时间:2023/11/9 作者: 文艺理论研究 热度: 21429
张一南

  李白曾认真向六朝文学学习,并在创作中广泛运用六朝文学元素,这一事实不但见于他的自述,更可由其作品得到多个层面的佐证。然而,在当代的文学研究中,这一文学现象尚未得到充分的阐述;在一般的叙述中,李白的这一面更是常常受到有意无意的忽视。毕竟,探讨一位作家所继承的文学资源并非易事,何况六朝文学常常被视为格调卑下之作,令人唯恐探讨李白学习六朝的努力,会影响李白形象的伟大。人们宁愿夸大李白不可思议的天分,而非其深厚的学力,甚至经常将其模拟前人、点铁成金的作品视为纯粹的自然歌吟。这样的偏见无疑遮蔽了李白的部分形象。
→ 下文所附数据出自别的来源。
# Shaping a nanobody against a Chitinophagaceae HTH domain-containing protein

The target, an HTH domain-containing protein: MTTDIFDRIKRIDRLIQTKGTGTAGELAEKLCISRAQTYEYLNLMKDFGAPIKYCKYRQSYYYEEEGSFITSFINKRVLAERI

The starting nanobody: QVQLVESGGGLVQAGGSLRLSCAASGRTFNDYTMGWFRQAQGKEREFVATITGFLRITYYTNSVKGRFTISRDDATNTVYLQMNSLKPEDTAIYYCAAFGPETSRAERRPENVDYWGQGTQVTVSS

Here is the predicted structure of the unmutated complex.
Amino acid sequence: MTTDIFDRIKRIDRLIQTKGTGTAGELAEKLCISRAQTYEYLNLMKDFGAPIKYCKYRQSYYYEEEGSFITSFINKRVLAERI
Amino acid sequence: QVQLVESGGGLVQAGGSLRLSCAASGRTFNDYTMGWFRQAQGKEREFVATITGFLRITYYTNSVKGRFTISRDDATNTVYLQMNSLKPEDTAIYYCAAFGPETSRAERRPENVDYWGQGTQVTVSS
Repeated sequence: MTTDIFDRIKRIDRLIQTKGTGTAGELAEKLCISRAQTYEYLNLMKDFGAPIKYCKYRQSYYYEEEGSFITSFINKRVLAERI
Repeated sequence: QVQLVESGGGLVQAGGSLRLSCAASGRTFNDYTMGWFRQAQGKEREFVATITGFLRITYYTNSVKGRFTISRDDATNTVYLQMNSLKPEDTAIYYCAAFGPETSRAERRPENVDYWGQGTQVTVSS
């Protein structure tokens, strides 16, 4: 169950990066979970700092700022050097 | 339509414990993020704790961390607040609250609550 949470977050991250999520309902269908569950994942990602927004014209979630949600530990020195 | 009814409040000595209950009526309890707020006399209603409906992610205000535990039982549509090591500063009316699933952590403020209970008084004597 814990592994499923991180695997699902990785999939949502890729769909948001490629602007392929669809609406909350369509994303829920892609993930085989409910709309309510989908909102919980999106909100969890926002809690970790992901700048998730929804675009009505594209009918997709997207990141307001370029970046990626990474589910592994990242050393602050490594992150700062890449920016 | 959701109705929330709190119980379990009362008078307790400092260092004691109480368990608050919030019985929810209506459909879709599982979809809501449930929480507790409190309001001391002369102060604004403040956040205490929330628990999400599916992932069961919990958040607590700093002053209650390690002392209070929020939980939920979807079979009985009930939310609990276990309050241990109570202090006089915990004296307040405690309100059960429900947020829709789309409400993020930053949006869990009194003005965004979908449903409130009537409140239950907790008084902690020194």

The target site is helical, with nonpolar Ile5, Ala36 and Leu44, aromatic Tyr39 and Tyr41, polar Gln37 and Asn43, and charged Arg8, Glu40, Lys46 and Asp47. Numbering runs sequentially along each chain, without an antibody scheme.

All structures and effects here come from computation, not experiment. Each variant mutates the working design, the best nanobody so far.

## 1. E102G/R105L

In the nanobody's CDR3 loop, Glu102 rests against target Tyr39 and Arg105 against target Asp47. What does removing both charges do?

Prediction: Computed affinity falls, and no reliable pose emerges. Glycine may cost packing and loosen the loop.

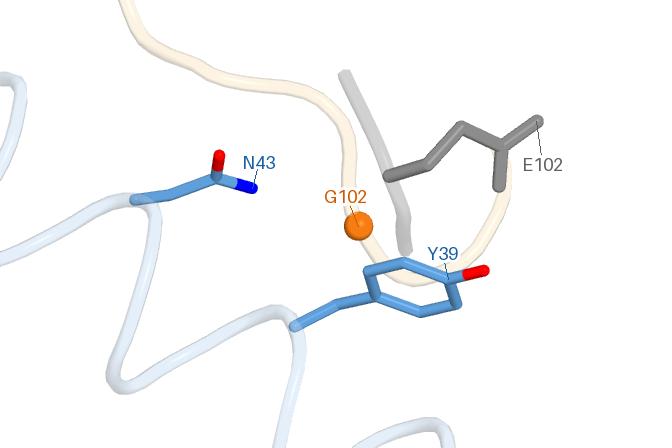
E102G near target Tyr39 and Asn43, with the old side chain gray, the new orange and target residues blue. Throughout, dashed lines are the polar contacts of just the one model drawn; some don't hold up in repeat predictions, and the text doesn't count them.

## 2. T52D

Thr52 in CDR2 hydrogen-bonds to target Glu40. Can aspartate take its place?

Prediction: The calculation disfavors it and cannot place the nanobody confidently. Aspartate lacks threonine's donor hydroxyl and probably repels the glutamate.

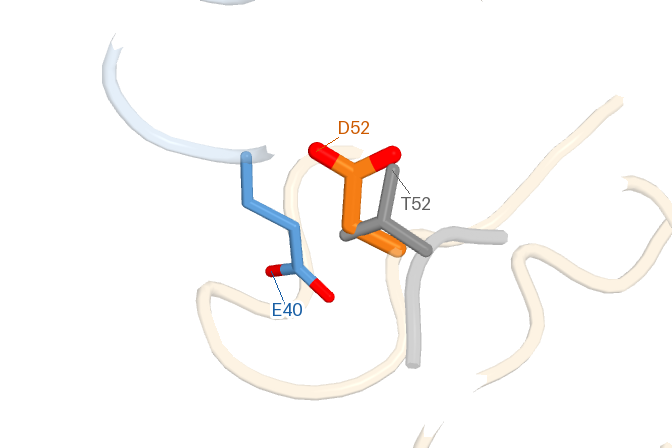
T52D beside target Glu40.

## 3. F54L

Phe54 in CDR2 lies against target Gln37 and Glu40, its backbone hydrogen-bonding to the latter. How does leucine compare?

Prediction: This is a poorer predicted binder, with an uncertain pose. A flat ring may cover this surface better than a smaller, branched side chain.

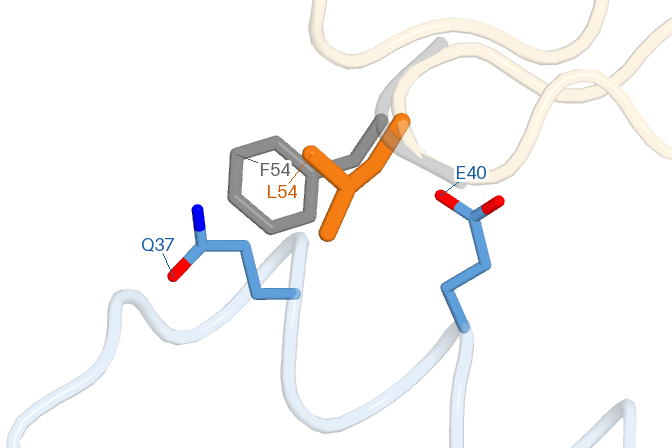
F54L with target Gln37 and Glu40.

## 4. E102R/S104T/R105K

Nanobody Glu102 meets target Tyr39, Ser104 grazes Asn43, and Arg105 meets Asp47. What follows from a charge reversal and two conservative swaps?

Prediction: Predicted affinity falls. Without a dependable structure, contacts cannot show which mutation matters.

  周勋初曾讨论过李白模拟《文选》中作品的现象,谈到了李白对《古诗十九首》文学资源的借鉴,但并未提及李白是否有直接模拟《古诗十九首》的作品传世,而这一问题也很少得到继续讨论。(周勋初101)

  事实上,李白向六朝学习,正可以看作盛唐诗人继承六朝文学资源的生动例子。从李白的努力中,我们可以窥见盛唐诗人吸收和改造六朝文学元素的具体途径,也可以更好地理解六朝文学与唐代文学的关系。本文即拟从李白模拟《古诗十九首》这一具体现象入手,探讨“意象”构建的一种具体途径及其意义。
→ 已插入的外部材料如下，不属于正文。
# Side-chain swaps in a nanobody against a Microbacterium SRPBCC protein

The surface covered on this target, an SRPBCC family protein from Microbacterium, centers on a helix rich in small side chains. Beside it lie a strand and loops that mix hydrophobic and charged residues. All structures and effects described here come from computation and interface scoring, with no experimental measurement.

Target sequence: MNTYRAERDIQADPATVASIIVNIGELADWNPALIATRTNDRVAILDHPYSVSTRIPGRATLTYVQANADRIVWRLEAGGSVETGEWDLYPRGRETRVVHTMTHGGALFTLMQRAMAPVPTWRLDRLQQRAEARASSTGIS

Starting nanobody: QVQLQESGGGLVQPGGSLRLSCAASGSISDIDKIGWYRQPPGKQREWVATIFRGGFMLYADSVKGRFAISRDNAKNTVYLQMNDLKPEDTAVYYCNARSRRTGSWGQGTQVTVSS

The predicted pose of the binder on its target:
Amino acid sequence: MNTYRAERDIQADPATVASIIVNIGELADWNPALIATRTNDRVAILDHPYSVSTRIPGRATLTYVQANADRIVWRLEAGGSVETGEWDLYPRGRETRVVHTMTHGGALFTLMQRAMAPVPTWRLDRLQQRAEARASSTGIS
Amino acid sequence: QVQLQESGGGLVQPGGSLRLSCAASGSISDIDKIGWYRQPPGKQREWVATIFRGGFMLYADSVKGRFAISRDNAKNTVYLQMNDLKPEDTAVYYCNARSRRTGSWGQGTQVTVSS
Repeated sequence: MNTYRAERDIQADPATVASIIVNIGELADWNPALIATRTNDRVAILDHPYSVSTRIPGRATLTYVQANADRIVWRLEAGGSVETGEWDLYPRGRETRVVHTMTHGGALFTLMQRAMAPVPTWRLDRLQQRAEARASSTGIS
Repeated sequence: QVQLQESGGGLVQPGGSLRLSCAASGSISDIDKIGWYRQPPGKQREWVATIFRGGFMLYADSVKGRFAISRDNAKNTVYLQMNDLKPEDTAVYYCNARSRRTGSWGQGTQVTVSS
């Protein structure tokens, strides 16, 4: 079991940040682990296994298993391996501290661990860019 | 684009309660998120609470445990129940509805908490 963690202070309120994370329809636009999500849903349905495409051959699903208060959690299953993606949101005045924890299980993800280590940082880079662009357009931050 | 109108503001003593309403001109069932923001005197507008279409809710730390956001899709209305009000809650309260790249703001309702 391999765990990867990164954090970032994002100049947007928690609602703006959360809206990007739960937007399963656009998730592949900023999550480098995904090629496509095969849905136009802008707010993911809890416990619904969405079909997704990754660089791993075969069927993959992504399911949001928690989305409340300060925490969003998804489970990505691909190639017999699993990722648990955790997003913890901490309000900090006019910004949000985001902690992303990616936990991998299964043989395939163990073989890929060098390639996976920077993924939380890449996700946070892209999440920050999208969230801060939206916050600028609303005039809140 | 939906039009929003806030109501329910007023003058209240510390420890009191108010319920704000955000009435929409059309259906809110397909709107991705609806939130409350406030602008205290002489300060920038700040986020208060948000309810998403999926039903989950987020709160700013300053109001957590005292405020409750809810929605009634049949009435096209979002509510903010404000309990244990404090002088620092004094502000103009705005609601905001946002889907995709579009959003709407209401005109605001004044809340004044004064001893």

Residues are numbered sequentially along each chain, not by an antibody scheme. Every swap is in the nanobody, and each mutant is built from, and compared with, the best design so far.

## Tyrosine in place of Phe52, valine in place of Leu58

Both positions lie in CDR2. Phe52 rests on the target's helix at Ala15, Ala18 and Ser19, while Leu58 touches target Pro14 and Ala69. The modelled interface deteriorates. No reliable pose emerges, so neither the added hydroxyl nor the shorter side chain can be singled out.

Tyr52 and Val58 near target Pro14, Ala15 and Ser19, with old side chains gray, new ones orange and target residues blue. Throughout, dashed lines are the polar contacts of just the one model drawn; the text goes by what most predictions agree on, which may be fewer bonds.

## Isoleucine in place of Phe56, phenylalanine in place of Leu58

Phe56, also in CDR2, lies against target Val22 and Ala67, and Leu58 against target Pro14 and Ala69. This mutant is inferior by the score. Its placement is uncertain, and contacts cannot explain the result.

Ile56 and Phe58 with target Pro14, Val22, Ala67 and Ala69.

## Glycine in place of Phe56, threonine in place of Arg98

一、 李白的《拟古十二首》与模拟《古诗十九首》的传统

李白自称曾三拟《文选》,今天我们见不到其中绝大多数的拟作。不能排除的一种可能是,一些作品流传至今,我们却不再注意其作为《文选》篇目拟作的身份。例如,李白有一组十二首的拟古诗,其第一首的首句为“青天何历历”,这组诗今题为《拟古十二首》,历代注者都将其视为泛拟古意而主旨不明的一般古体诗。笔者注意到,这十二首诗均与《文选》中《古诗十九首》中的篇目有着密切的对应关系,甚至采用了类似陆机拟古诗的拟篇法,因而很可能是对《古诗十九首》的模拟。
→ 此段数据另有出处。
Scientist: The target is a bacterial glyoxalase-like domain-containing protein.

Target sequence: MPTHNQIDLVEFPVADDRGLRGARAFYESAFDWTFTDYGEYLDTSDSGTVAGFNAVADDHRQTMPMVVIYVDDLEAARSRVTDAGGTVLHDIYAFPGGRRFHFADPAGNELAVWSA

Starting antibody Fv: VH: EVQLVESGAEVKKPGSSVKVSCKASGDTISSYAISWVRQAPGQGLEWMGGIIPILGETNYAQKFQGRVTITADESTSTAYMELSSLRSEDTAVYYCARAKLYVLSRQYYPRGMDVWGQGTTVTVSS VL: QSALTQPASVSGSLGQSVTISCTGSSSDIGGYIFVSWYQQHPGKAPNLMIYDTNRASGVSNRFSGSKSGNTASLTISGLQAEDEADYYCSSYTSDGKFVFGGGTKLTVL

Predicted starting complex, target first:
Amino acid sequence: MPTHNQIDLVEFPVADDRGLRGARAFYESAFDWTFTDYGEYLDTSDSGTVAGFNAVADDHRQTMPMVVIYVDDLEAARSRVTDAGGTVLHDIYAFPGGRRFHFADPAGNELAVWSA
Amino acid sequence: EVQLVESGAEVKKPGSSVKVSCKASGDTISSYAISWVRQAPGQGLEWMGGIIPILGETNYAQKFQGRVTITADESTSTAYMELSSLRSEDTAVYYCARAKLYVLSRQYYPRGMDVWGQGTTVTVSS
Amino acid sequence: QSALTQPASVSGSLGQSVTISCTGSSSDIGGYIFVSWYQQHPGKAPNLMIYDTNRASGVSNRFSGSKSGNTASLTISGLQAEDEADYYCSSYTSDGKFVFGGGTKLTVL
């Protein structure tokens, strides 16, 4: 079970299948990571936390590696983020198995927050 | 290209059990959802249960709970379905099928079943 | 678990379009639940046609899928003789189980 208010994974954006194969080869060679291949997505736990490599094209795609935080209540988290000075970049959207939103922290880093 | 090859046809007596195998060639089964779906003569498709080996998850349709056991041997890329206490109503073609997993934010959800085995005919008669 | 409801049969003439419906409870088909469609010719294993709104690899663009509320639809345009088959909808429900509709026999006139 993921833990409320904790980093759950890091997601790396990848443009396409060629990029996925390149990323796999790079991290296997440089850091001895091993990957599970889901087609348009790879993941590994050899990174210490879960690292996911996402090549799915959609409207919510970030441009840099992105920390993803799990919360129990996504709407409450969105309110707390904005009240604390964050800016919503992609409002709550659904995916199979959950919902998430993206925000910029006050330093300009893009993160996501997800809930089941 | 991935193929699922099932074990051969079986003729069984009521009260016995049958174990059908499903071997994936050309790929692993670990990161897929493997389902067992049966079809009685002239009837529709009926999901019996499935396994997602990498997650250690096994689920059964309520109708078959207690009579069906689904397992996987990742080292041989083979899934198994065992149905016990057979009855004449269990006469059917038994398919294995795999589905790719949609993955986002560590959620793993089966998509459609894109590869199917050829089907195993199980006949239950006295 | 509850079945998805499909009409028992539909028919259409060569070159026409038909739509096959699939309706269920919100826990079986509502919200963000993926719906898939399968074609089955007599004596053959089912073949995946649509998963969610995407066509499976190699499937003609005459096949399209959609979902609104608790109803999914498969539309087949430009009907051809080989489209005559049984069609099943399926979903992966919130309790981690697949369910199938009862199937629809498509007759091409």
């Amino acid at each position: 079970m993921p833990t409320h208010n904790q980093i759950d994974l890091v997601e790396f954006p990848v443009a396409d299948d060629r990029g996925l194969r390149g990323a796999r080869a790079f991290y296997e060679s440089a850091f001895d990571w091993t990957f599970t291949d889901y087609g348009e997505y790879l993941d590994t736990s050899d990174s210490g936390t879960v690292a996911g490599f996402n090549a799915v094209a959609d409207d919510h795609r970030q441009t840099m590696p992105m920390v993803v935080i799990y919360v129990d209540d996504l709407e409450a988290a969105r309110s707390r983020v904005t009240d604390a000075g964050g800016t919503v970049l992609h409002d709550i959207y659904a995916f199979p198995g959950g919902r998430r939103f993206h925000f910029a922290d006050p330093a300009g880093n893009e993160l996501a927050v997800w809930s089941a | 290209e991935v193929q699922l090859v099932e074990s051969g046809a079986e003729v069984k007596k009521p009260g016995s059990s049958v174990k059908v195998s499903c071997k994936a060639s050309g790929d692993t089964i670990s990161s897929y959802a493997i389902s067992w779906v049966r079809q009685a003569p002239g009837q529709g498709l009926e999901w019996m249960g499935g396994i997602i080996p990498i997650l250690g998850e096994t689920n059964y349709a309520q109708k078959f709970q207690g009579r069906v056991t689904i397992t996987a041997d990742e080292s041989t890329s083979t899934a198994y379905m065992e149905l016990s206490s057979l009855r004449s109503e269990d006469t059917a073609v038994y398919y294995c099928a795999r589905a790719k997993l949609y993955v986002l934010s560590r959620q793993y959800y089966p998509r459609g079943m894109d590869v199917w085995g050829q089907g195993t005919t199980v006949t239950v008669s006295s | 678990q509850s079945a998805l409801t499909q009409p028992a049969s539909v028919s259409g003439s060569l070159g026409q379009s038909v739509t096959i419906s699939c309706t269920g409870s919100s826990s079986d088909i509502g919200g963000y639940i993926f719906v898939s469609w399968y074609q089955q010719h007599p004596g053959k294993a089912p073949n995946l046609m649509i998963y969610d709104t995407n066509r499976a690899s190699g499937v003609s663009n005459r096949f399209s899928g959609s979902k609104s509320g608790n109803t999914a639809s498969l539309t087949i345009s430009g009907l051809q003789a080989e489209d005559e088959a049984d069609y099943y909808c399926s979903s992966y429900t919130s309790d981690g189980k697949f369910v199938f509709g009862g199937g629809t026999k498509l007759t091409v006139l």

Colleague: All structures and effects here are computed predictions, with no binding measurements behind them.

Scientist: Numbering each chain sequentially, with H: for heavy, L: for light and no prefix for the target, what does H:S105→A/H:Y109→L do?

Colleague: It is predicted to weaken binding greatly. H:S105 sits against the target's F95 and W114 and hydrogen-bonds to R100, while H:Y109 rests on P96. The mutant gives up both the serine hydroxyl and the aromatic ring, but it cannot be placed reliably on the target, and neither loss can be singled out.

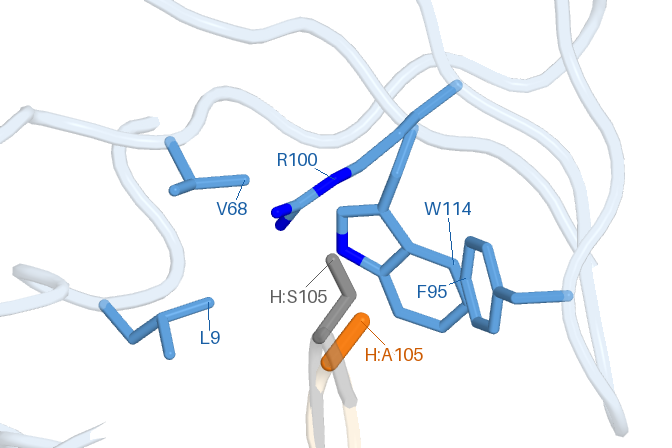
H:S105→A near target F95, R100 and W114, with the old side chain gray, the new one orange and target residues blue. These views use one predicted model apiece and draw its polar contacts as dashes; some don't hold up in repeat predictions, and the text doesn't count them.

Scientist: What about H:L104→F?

  今传《拟古十二首》并非按《文选》所列《古诗十九首》的顺序排列,这也是其与《古诗十九首》的关系被遮蔽的原因。本文在此按李白的顺序,将《拟古十二首》与《古诗十九首》的对应关系一一排比如下:

  1. “青天何历历”对应“迢迢牵牛星”:

  迢迢牵牛星,皎皎河汉女。纤纤擢素手,札札弄机杼。终日不成章,泣涕零如雨。河汉清且浅,相去复几许。盈盈一水间,脉脉不得语。(古诗)

  青天何历历,明星如白石。黄姑与织女,相去不盈尺。银河无鹊桥,非时将安适。闺人理纨素,游子悲行役。瓶冰知冬寒,霜露欺远客。客似秋叶飞,飘飖不言归。别后罗带长,愁宽去时衣。乘月托宵梦,因之寄金徽。(李诗)

  李诗亦以织女故事为主题,围绕夜空中的星宿展开想象。叠字“历历”模拟原作中的“迢迢”“皎皎”,“明星如白石”亦影“皎皎”;牛郎(黄姑)、织女、银河都是原作中出现的形象,“相去不盈尺”即“相去复几许”。后半脱离原诗结构,直接点出与牛郎织女相似的游子思妇。此诗在十二首中是与原作出入比较大的,这也导致读者不容易注意到其与《古诗十九首》的关系。

  2. “高楼入青天”对应“西北有高楼”:

  西北有高楼,上与浮云齐。交疏结绮窗,阿阁三重阶。上有弦歌声,音响一何悲。谁能为此曲,无乃杞梁妻。清商随风发,中曲正徘徊。一弹再三叹,慷慨有馀哀。不惜歌者苦,但伤知音稀。愿为双鸿鹄,奋翅起高飞。(古诗)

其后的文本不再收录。